M-CSF 是形成破骨细胞的关键因子[12],抑制M-CSF 的作用能够减少Oc(Osteoclast)的形成[13]。进而降低骨吸收。M-CSF 高表达,能够导致骨疏松[14]。M-CSF 表达的变化,可能会影响破骨或成骨细胞相关基因的表达,本实验利用RNAi 转染骨髓干细胞,降低M-CSF 的表达,观察成骨相关基因OSX、OCN的表达变化。探索M-CSF与其他成骨基因间的动态变化。为组织工程中细胞因子的利用及骨吸收机制的研究提供理论基础。
MAPK 信号通路是在骨质疏松发生过程中发挥重要作用,而MAPK 通路中主要有以下3 条通路组成:ERK1/2 通路,通路和JNK 通路。p38MAPK 能够影响成骨细胞的活化[15]。同时,TGFΒ 能够通过介导Smad 途径激活P38MAPK[16]。
成骨细胞和软骨细胞来源于共同的前体细胞,OSX 诱导干细胞先经历一个双向潜能或多向潜能的分化阶段再分化为成骨细胞[17]。OSX在所有发育中的骨骼中都有特异性表达。国外有学者发现,OSX 过表达的BMSCs 植入小鼠体内后,参与移植后创面的愈合,骨-种植界面骨密度增加,促进了骨整合[17]。剔除OSX 后,小鼠无骨形成。骨膜和膜骨元素间质中的细胞不能分化为成骨细胞。然而,这些细胞确实表达 Runx2 (runt-related transcription factor-2,Runx2),相反,OSX在Runx 2 空小鼠中不表达,因此,OSX 作用于Runx 2 的下游[18]。已有研究证实Runx 2 可能控制了肥大软骨细胞的分化[19]。
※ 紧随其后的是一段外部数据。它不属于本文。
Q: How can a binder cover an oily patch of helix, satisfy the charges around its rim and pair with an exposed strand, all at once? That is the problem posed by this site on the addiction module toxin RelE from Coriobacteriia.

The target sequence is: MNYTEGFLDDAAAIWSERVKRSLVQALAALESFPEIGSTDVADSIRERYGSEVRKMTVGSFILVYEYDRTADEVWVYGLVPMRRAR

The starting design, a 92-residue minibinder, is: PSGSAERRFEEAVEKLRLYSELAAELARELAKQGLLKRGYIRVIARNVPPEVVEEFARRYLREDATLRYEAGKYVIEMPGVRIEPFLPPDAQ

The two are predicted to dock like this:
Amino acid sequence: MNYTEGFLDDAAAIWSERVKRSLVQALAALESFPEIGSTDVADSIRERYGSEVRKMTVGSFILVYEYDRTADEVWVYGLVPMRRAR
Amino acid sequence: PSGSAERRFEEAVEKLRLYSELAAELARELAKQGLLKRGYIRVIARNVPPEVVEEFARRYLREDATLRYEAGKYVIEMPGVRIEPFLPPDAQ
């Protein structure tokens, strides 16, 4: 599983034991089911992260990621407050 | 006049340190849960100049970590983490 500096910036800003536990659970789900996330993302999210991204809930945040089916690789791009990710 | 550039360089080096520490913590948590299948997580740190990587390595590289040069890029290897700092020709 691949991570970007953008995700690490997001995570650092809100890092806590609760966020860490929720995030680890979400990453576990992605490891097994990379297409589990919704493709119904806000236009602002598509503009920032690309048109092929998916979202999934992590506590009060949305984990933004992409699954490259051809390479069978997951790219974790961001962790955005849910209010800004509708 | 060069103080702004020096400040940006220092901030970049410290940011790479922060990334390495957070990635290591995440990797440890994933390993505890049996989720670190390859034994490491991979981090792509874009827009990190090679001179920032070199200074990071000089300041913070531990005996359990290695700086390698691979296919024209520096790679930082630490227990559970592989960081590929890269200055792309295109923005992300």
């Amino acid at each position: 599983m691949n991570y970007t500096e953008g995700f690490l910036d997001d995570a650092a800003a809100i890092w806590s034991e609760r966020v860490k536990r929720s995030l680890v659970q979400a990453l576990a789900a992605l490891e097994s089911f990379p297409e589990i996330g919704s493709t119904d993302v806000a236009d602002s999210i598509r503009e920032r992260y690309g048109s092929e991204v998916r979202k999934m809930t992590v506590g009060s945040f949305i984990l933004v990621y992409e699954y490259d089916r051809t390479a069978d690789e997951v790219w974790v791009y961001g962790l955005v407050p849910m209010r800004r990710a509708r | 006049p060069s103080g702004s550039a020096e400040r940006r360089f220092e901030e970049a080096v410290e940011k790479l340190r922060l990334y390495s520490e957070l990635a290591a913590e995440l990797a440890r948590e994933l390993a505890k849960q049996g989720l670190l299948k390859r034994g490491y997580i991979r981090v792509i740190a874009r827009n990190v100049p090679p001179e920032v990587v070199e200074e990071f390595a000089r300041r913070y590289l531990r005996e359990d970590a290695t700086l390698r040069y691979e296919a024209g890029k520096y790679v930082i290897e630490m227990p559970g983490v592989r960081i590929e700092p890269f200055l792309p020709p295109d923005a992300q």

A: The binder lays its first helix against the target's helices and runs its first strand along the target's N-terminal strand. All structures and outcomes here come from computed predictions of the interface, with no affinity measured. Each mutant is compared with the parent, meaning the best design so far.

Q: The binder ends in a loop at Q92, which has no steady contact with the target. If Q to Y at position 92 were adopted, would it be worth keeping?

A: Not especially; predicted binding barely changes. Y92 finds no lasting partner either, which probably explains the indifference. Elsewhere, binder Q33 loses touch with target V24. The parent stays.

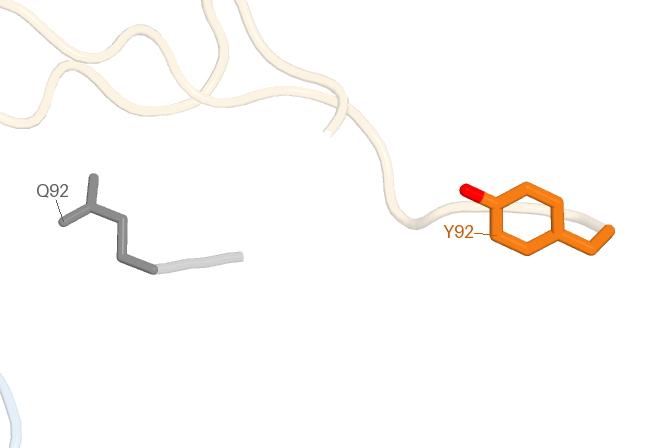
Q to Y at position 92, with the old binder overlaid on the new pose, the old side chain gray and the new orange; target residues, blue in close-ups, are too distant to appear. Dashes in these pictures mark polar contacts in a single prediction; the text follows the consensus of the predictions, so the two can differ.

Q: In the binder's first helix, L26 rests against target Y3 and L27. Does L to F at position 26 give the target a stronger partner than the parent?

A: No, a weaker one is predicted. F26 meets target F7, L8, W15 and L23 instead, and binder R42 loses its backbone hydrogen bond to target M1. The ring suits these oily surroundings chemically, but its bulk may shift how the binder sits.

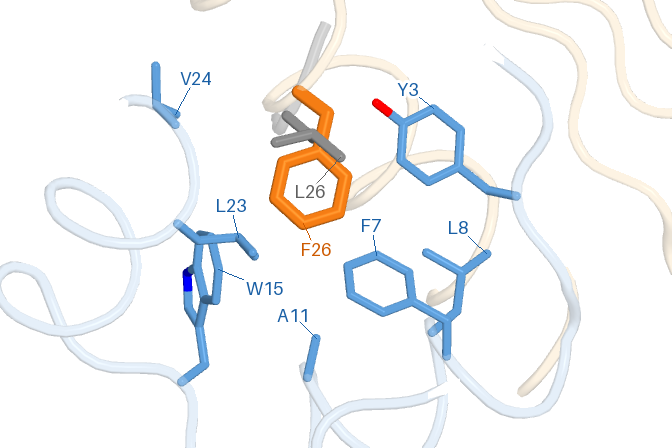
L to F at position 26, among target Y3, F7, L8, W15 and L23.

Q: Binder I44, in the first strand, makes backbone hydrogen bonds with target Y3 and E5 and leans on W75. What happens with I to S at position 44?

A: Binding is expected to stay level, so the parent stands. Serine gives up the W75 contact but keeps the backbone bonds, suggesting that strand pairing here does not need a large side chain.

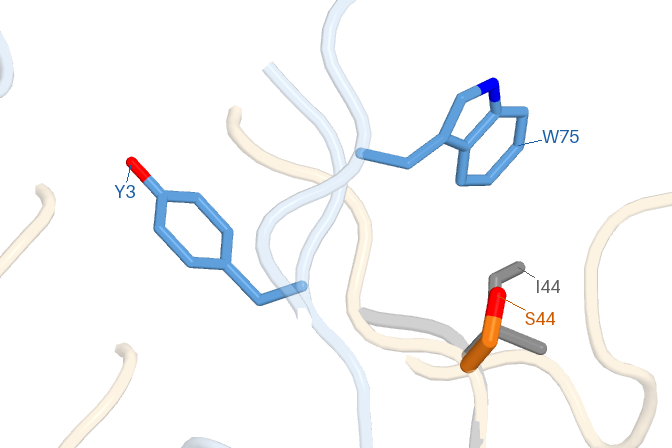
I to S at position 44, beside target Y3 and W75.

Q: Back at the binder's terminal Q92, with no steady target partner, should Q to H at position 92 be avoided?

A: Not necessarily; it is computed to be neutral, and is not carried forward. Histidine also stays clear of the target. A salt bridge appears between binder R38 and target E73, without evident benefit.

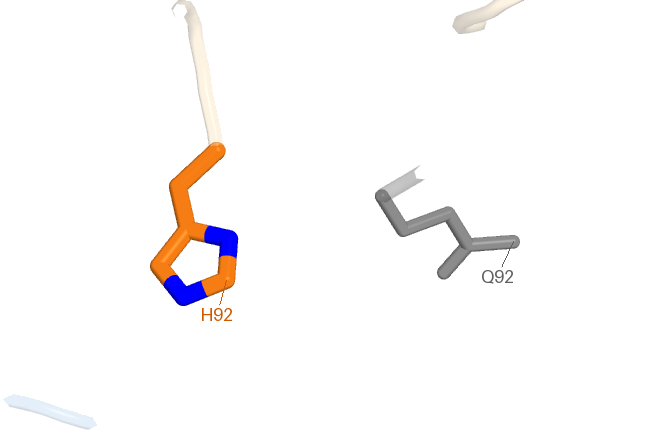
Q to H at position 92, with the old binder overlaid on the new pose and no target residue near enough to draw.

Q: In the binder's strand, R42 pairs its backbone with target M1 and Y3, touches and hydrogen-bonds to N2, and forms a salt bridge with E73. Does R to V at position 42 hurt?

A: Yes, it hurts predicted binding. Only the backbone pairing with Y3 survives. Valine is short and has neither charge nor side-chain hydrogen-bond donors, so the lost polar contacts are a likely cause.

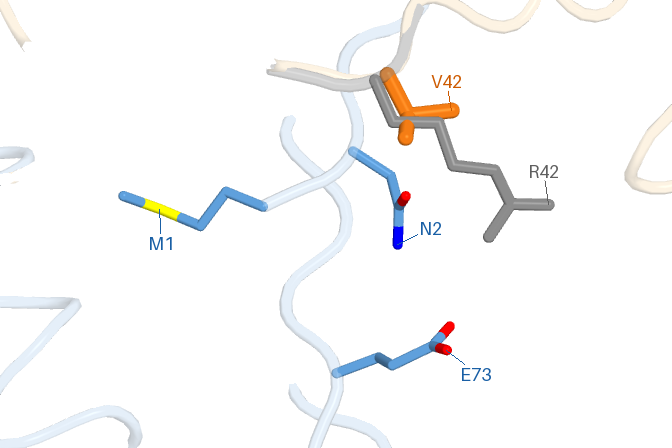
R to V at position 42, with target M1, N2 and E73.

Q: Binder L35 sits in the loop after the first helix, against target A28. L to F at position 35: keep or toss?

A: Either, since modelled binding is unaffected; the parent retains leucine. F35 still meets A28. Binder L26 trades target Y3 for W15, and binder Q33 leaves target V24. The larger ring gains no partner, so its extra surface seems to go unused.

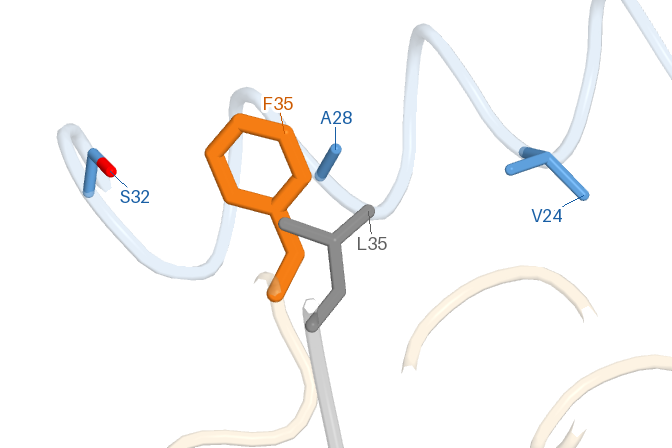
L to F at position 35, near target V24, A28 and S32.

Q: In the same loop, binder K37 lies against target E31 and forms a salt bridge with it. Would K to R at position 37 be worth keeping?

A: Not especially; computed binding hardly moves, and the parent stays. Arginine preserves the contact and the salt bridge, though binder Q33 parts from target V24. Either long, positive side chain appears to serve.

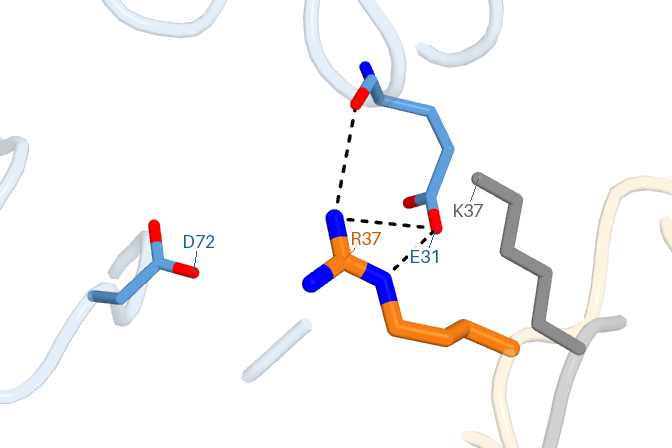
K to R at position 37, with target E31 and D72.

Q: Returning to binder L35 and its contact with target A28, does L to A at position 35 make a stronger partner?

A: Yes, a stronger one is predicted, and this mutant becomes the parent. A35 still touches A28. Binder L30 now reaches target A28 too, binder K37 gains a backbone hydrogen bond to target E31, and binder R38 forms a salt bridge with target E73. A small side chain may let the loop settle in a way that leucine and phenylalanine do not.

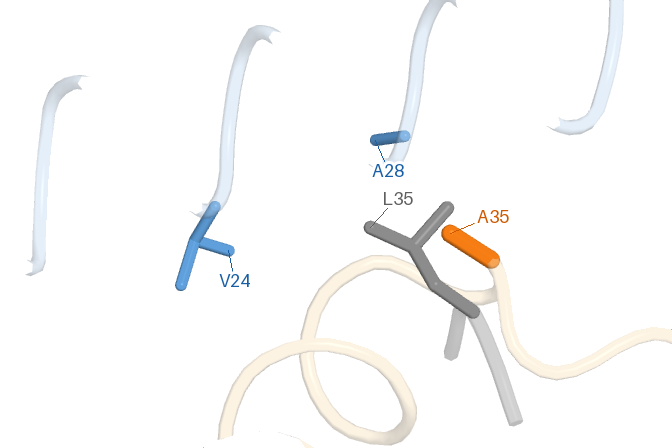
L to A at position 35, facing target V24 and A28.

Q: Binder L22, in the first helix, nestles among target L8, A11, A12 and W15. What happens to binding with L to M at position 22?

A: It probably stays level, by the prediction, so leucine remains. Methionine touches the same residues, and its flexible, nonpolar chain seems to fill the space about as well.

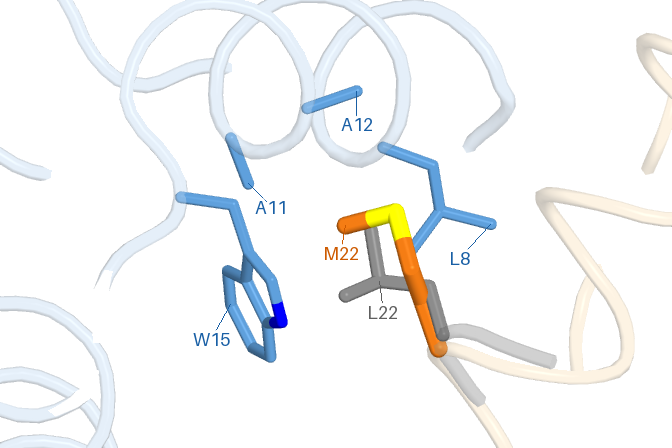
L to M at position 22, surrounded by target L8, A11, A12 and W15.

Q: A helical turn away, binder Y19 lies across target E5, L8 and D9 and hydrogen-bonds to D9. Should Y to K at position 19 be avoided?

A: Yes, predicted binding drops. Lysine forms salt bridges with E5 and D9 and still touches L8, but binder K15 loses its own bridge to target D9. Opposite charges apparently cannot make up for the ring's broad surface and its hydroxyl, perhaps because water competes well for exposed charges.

在膜和软骨内骨骼中,OSX 被剔除的预成骨细胞被阻止分化为成骨细胞,但表达多种软骨细胞标记物。包括sox 9、sox 5 等在内的基因。Runx 2 表达的前成骨细胞在一个或多个步骤中分化成成熟的成骨细胞,并表达特征性的成骨标记基因。其他转录因子与OSX 协同作用,激活体内成骨细胞内基因,产生特异性骨基质。有学者推测,在成骨细胞中,OSX 可能是Sox 9 和Sox 5 表达的负调节因子[20]。
本实验显示:M-CSF 下调后,OSX 表达上调,推测M-CSF与TGFΒ 通过介导Smad 激活p38MAPK信号通路有关联,同时由于Sox 9 和sox 5与M-CSF 负相关,推测Sox 9 和sox 5 表达下降,干细胞形成成骨细胞的能力上升但形成软骨细胞的能力下降。
肿瘤坏死因子能激活NF-κB,通过随后上调TAZ 的表达诱导成骨[21]。TAZ 可与OCN 协同激活成骨[22]。ATF 4 通过与骨钙素特异性元件(OSE1)的结合,积极调节OCN 的表达[17]。在基质矿化阶段,ATF 4在很大程度上受到c-Jun N-末端激酶(JNK)的正调控,进而影响OCN 和BSP 的表达[23]。本研究显示M-CSF 下调后,OCN 表达上调,推测TAZ 及ATF4 表达上调,M-CSF 可能与NF-κB 及JNK在通路上有联系。
具体环节需要进一步验证。接下来需要提高M-CSF基因表达,检测相关成骨基因的表达,进一步探索基因间相互关系。
但本研究仍然存在一定的局限性,在 M-CSF发挥作用机制的具体环节,仍未探讨清楚,需要进一步深入的研究。